■ To do:
From the listing, collect all lines containing the word "onto".

■ Data for processing:

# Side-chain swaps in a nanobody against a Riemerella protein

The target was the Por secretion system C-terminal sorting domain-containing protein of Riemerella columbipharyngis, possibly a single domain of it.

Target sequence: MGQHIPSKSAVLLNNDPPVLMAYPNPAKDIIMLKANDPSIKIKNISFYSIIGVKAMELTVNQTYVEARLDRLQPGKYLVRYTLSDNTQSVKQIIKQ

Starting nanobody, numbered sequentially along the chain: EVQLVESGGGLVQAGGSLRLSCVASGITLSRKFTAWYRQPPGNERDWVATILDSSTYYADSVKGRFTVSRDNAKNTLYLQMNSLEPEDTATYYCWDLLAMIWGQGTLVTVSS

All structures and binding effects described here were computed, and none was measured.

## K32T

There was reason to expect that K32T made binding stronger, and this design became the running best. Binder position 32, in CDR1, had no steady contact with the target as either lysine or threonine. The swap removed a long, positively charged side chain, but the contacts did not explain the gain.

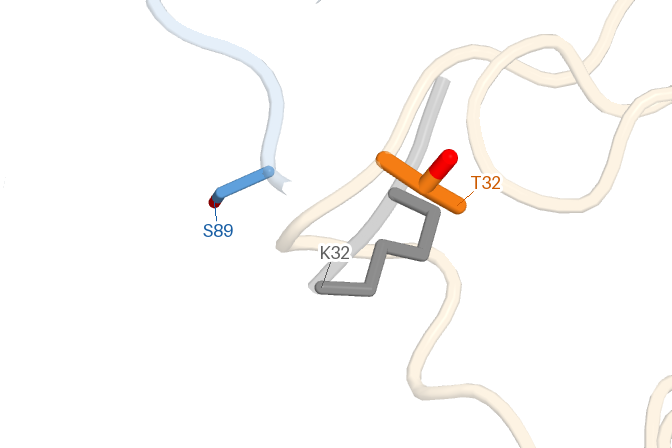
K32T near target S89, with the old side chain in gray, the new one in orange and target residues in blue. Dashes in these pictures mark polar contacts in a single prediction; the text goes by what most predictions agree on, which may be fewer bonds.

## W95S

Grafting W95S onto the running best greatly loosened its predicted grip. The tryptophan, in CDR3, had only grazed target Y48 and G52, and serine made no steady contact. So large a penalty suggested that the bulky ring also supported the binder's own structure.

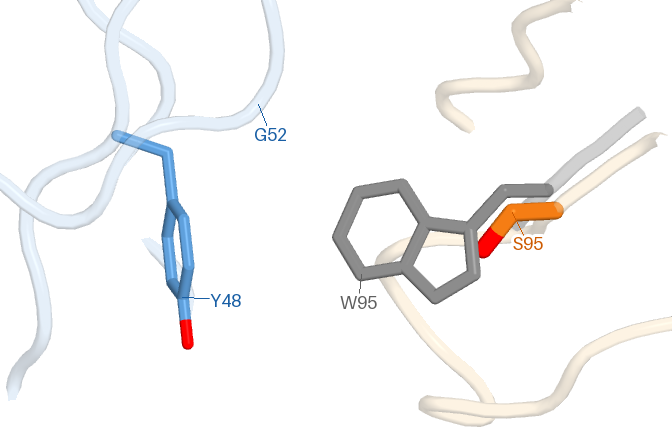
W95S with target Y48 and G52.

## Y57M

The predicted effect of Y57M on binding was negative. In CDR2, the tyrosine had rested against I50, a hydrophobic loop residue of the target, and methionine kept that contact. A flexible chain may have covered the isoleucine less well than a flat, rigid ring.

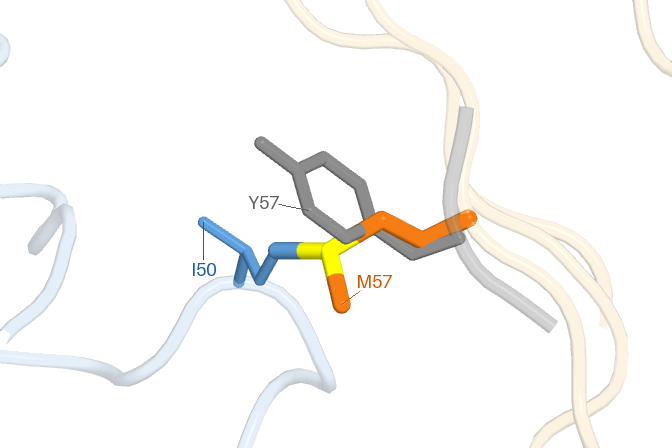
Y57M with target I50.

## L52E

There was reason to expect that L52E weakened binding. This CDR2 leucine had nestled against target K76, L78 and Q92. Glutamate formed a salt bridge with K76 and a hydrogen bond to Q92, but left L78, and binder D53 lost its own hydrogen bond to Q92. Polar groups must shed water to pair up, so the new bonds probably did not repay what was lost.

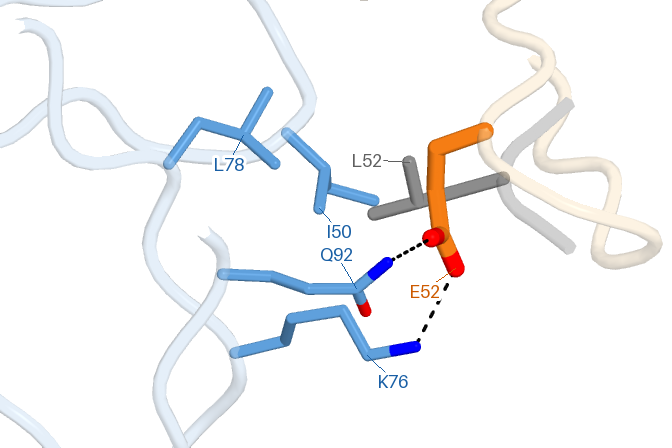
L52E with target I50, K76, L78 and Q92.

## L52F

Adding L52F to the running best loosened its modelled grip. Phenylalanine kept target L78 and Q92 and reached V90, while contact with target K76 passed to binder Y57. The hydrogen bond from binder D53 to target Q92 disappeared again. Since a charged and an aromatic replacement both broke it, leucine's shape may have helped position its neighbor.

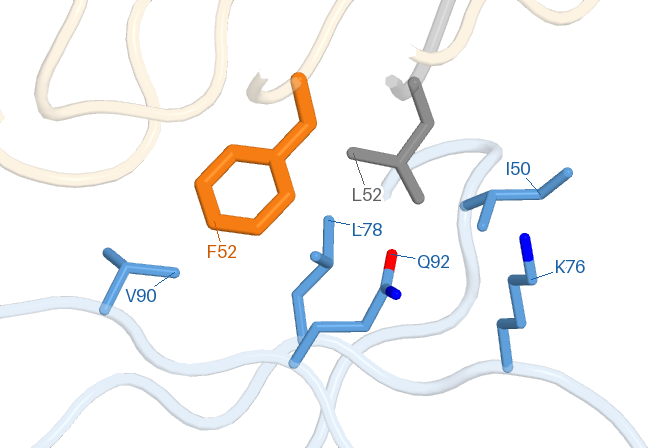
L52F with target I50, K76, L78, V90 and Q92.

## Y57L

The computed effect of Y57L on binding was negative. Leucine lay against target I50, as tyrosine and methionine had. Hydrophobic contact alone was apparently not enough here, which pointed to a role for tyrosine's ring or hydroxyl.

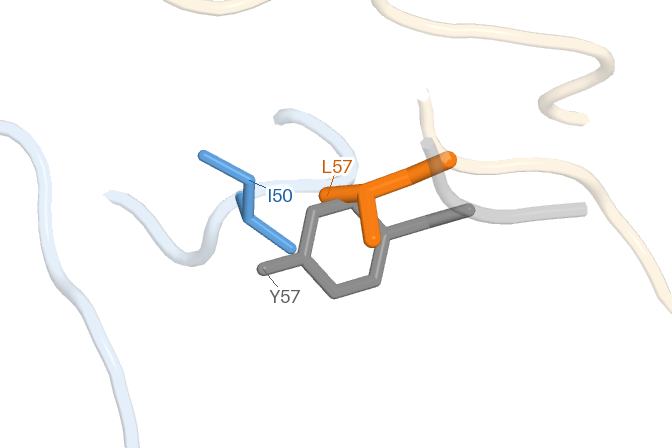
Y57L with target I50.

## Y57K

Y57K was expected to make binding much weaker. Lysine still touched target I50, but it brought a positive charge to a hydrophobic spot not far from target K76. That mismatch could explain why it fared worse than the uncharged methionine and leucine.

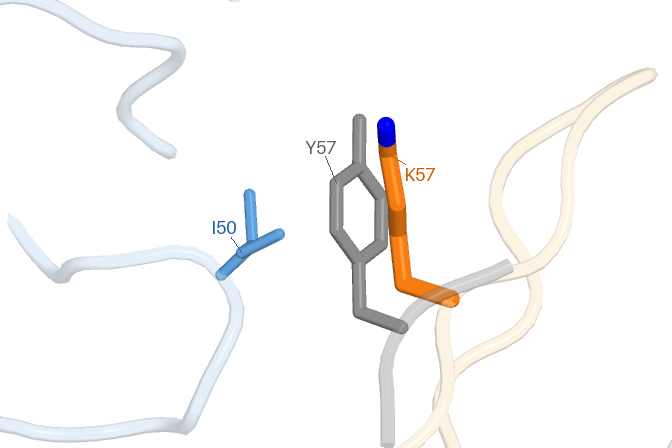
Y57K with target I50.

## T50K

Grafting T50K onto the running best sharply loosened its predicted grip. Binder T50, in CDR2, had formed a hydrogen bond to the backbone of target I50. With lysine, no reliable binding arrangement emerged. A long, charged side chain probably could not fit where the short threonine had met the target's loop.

■ Output of the task:
Grafting W95S onto the running best greatly loosened its predicted grip. The tryptophan, in CDR3, had only grazed target Y48 and G52, and serine made no steady contact. So large a penalty suggested that the bulky ring also supported the binder's own structure.
Grafting T50K onto the running best sharply loosened its predicted grip. Binder T50, in CDR2, had formed a hydrogen bond to the backbone of target I50. With lysine, no reliable binding arrangement emerged. A long, charged side chain probably could not fit where the short threonine had met the target's loop.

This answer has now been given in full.